We stand at the precipice of a major transfer of wealth: in the coming years, trillions of dollars will pass through the inheritance system to the next generation from millions of decedents. Potential beneficiaries may be tempted to engage in wrongdoing to alter or accelerate these transfers to their own benefit. In Crimes Against Probate, Kevin Bennardo and Mark Glover focus on one such type of wrongdoing: interference with wills. Whether it is through undue influence or fraud, will forgery or will suppression, the inheritance system must deal with this threat to the testator’s donative wishes.
Bennardo and Glover argue that the current legal regime does not adequately deter this type of misconduct, and they provide two major contributions to the literature. First, they offer a clever reconceptualization of the misconduct at issue as evidentiary rather than proprietary in nature. Second, they supply a concrete reform proposal, which is a new criminal offense of intentional or willful interference with probate. Scholars of both criminal law and trusts and estates will have much to learn from this cross-cutting piece of legal scholarship.
The authors first lay out the basic features of the inheritance system and identify the legal problem they will address. Because probate courts focus on the donative intent of the decedent, they are haunted by the so-called worst evidence problem, or the impossibility of calling the decedent to testify as to what they want done with their property after death. Instead, the court must evaluate second-best evidence of donative intent that was produced during life, such as a will. Wrongdoing that affects the content or availability of wills diminishes the evidentiary value of these documents and frustrates the search for donative intent.
The legal system has not been silent on this problem. The tort of intentional interference with inheritance—endorsed by the Restatement (Third) of Torts and accepted by nearly half the states—gives the decedent’s intended beneficiaries a cause of action against wrongdoers who encroach upon property the beneficiaries should receive. In addition, many states criminalize some relevant misconduct, either through specific offenses covering the forging of a will or more general provisions concerning the creation of fraudulent documents.
Bennardo and Glover critique this regulatory regime on several grounds. First, they argue that existing civil and criminal solutions do not adequately deter wrongdoing. Criminal penalties do not cover all transgressions, such as undue influence, and civil remedies do not necessarily provide the punitive damages needed for deterrence, given the manner in which probate courts process the relevant tort. Second, there are theoretical problems with defining the harm in these situations, as the frames of property or economic interference do not fully capture the phenomenon under consideration. Third, donative intent and the worst evidence problem are central to resolving these types of cases, but neither of the available actions in tort or criminal law were designed to resolve them effectively.
The authors then introduce a new theoretical frame that they believe will dissolve some of these tensions. Instead of conceptualizing the harm as one against property rights or an expectancy interest, the authors propose understanding the harm as an evidentiary one. Because the will is meant as evidence of donative intent, tampering with such evidence during the life of the testator or after death constitutes a harm against the proper functioning of the probate process. Thus, in their view, we should shift the inquiry from the donative intent of the testator to the criminal intent of the defendant, an inquiry that the criminal law is well-suited to address.

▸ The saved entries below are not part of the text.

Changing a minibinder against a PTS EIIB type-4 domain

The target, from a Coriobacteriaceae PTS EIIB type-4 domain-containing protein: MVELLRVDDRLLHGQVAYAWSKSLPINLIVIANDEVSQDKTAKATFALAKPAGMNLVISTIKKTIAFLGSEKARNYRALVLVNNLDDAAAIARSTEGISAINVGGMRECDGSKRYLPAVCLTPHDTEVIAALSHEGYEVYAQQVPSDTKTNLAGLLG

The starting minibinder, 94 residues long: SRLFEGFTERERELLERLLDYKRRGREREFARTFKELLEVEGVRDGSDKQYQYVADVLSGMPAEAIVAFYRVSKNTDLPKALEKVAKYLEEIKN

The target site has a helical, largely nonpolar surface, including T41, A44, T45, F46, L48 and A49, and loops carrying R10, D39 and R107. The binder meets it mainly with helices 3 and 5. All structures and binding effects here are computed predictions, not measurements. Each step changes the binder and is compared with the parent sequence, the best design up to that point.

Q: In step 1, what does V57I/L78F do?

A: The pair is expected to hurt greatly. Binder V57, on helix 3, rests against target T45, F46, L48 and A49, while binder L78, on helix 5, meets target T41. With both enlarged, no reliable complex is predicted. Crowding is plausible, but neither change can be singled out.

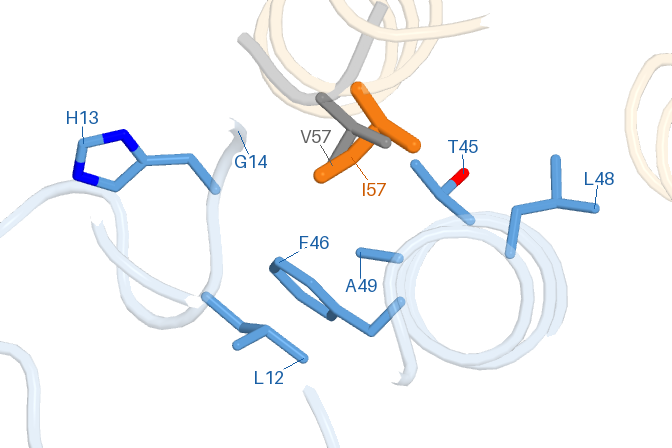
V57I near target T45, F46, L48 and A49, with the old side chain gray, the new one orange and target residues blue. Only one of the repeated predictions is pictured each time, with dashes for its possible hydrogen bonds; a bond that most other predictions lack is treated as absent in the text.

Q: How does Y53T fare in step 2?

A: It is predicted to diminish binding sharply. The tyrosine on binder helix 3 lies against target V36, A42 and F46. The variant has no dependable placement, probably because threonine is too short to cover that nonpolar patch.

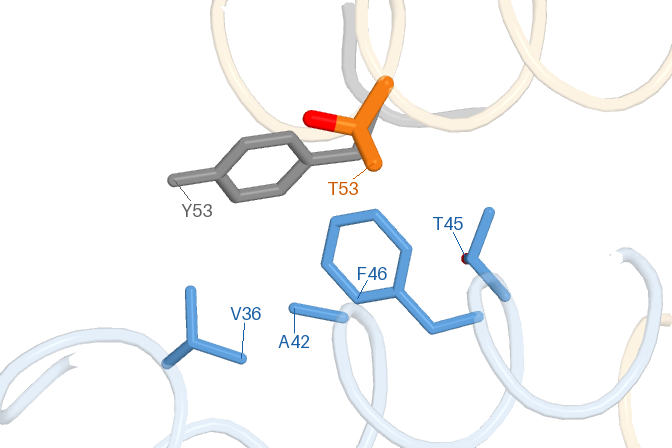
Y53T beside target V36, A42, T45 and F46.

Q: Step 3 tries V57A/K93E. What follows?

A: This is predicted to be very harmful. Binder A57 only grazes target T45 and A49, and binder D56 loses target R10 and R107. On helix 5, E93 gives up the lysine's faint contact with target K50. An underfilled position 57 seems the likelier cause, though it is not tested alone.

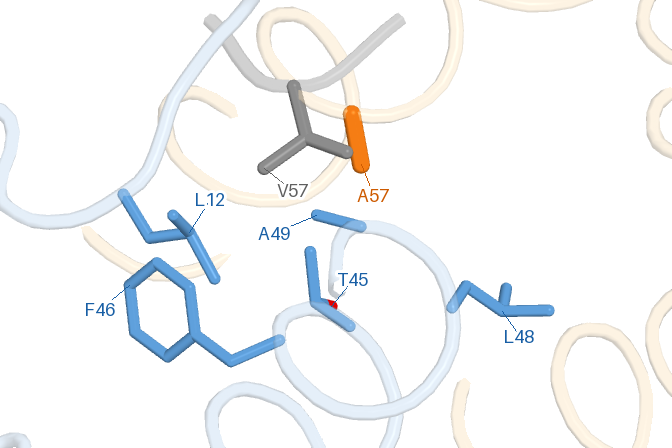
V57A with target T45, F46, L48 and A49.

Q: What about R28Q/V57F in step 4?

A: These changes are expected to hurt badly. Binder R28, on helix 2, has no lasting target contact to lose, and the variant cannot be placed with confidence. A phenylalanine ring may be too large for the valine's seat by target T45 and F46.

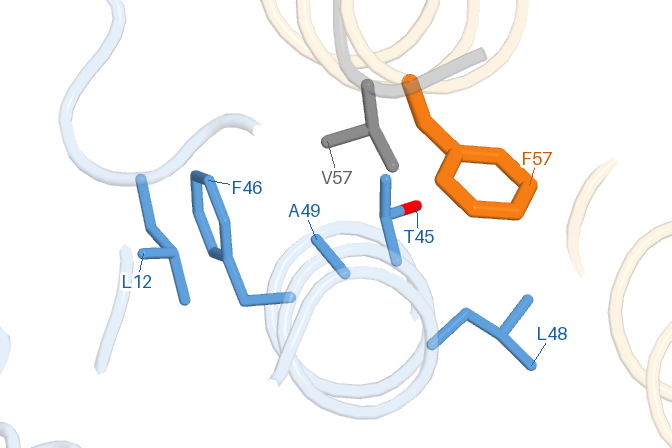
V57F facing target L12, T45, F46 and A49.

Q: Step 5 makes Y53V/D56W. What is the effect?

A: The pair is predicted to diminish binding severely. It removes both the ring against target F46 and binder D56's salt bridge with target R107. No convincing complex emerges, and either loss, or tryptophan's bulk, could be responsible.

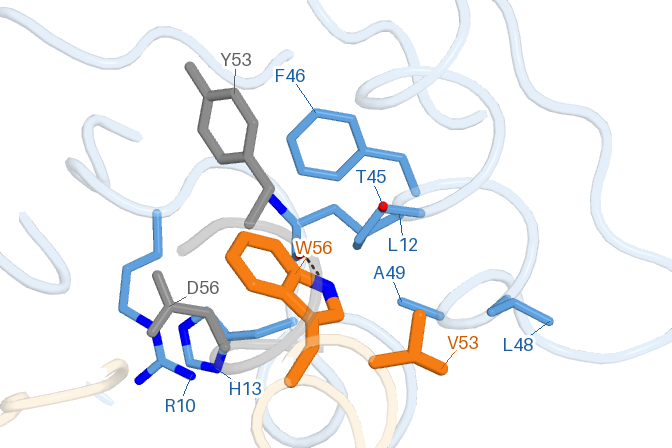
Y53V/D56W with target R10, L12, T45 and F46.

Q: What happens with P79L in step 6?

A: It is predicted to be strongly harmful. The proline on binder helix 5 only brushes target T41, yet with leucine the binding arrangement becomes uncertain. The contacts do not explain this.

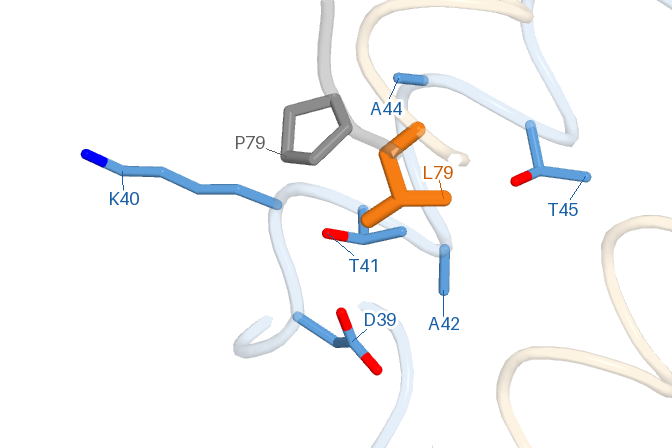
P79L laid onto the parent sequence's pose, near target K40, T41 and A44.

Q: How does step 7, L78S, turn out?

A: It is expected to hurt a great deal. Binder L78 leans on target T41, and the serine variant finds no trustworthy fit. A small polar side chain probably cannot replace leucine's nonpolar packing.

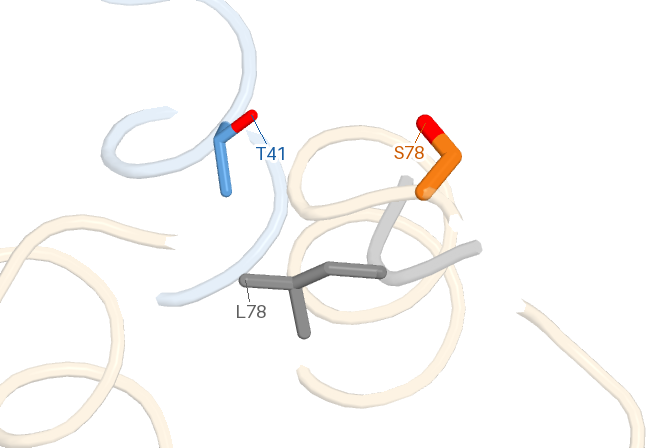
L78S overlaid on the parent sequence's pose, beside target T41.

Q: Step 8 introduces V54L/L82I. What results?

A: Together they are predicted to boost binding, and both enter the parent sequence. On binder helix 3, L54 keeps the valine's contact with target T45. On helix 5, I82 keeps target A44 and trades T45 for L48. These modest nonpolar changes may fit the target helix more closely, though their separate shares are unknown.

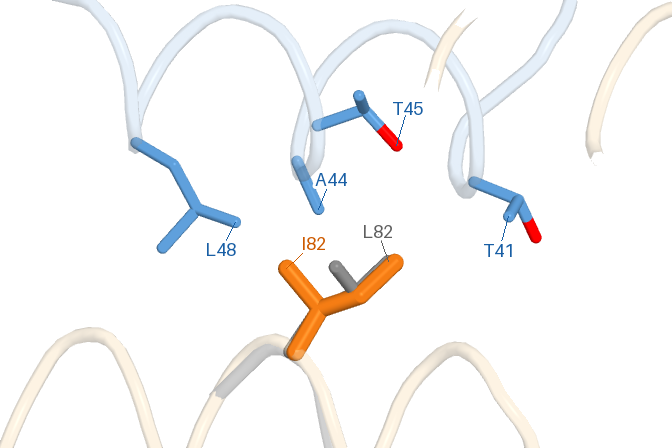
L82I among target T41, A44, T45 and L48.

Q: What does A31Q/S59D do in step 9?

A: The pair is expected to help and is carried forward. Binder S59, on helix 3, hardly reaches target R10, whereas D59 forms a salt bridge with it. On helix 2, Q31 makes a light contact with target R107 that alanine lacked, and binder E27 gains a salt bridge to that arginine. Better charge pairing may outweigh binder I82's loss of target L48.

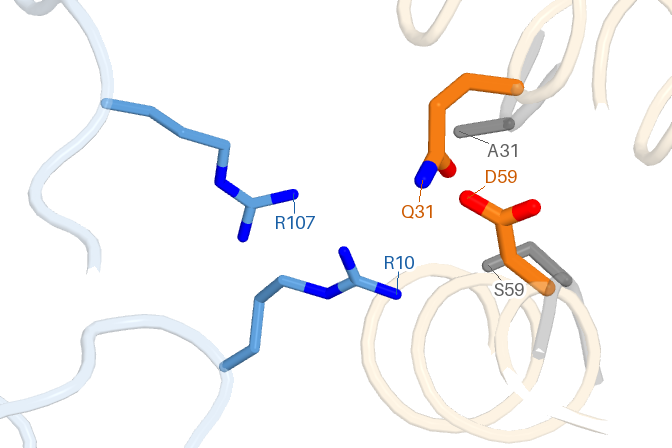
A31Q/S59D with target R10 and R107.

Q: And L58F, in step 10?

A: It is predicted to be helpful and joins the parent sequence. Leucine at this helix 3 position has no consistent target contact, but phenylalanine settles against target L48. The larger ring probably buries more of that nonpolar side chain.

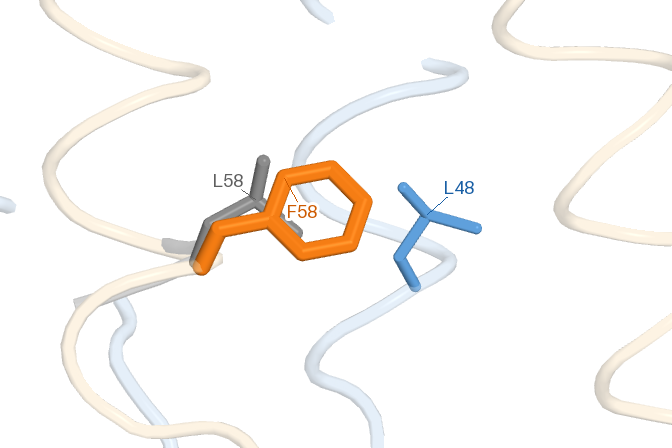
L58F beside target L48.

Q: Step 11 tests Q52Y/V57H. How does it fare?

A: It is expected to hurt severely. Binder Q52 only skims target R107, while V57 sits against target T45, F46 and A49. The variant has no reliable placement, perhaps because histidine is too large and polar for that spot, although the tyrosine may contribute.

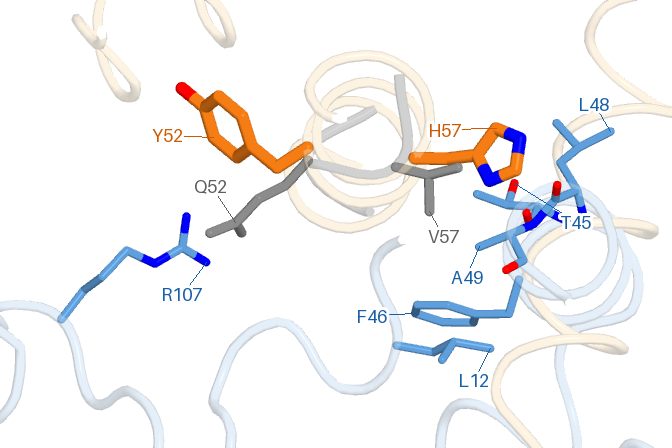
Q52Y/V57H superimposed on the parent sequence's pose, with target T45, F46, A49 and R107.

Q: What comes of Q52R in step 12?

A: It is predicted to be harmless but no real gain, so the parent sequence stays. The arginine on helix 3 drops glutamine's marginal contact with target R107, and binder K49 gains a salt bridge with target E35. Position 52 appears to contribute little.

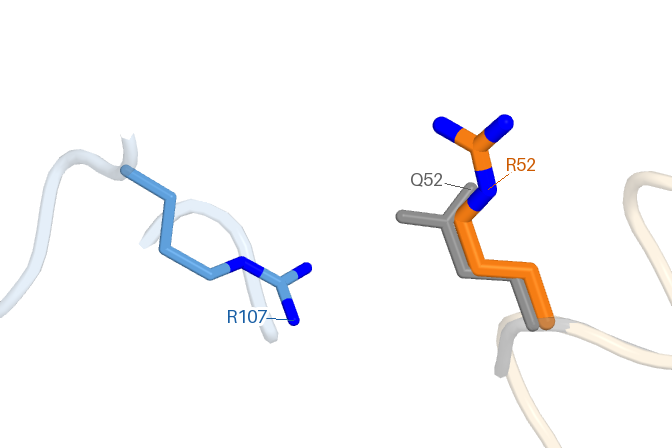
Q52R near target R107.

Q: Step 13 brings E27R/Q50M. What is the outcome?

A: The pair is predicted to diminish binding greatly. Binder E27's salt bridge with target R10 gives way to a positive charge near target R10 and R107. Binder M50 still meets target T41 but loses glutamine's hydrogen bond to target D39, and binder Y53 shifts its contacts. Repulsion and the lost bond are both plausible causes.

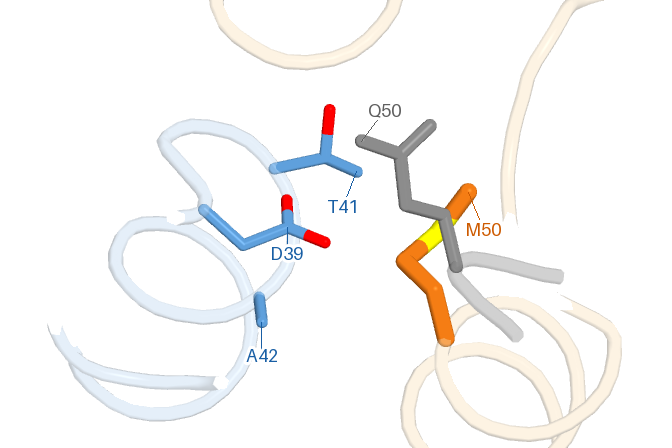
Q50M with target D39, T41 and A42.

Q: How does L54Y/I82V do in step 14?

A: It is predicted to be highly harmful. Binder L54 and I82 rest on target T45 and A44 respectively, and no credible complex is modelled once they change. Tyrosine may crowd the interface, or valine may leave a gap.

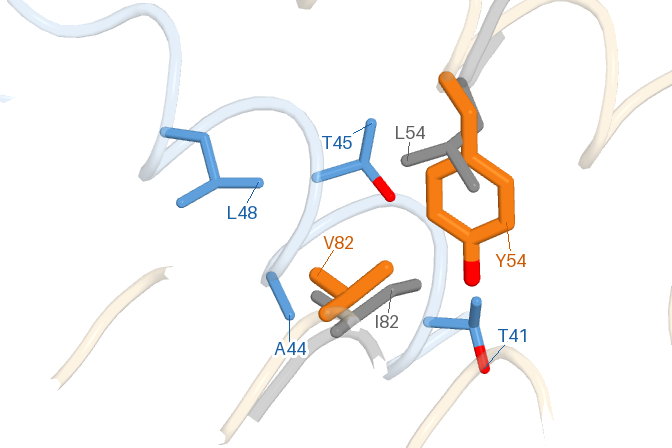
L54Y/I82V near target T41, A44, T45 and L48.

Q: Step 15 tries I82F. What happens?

Their reform proposal naturally flows from this theoretical shift, and it is to create a new crime of intentional or willful interference with probate. Bennardo and Glover argue that this new offense is broad enough to encompass a variety of types of interference with probate while avoiding over-prosecution through a high scienter requirement coupled with the traditional high burden of proof of criminal prosecutions. The authors are careful to address other criminal law issues in this section, such as how attempted interference might be understood and how the statute of limitations should operate for the offense, given that the criminal conduct might occur well in the past in the case of a forged will. While not providing a recommendation for punishment, they suggest that sentencing be tied to existing punishment ranges for other evidentiary offenses, such as evidence tampering and perjury.
This Article left me pondering several issues both inside and outside of inheritance law, which is one of its major strengths. One topic that piqued my interest was the empirics of deterrence in the inheritance law context. Specifically, the authors at several points adopt the traditional law and economics view of the rational actor to reason about the adequacy of deterrence in the current or alternative legal regimes. I wonder whether real life wrongdoers are sufficiently close to this hypothetical rational actor to bear out the analysis. Do they have accurate enough knowledge of the law in this area to perform the calculus described by the authors about the benefits of success, the costs of failure, and the likelihood of success or failure? Further empirical work would help to illuminate this question. In addition, one might be skeptical of extending the criminal law regime, with all of its attendant social costs, without first having a sounder empirical basis for doing so. Regardless, by introducing a new theoretical frame and a concrete reform proposal, this Article represents an advance in both inheritance law theory and doctrine on the important issue of misconduct concerning wills.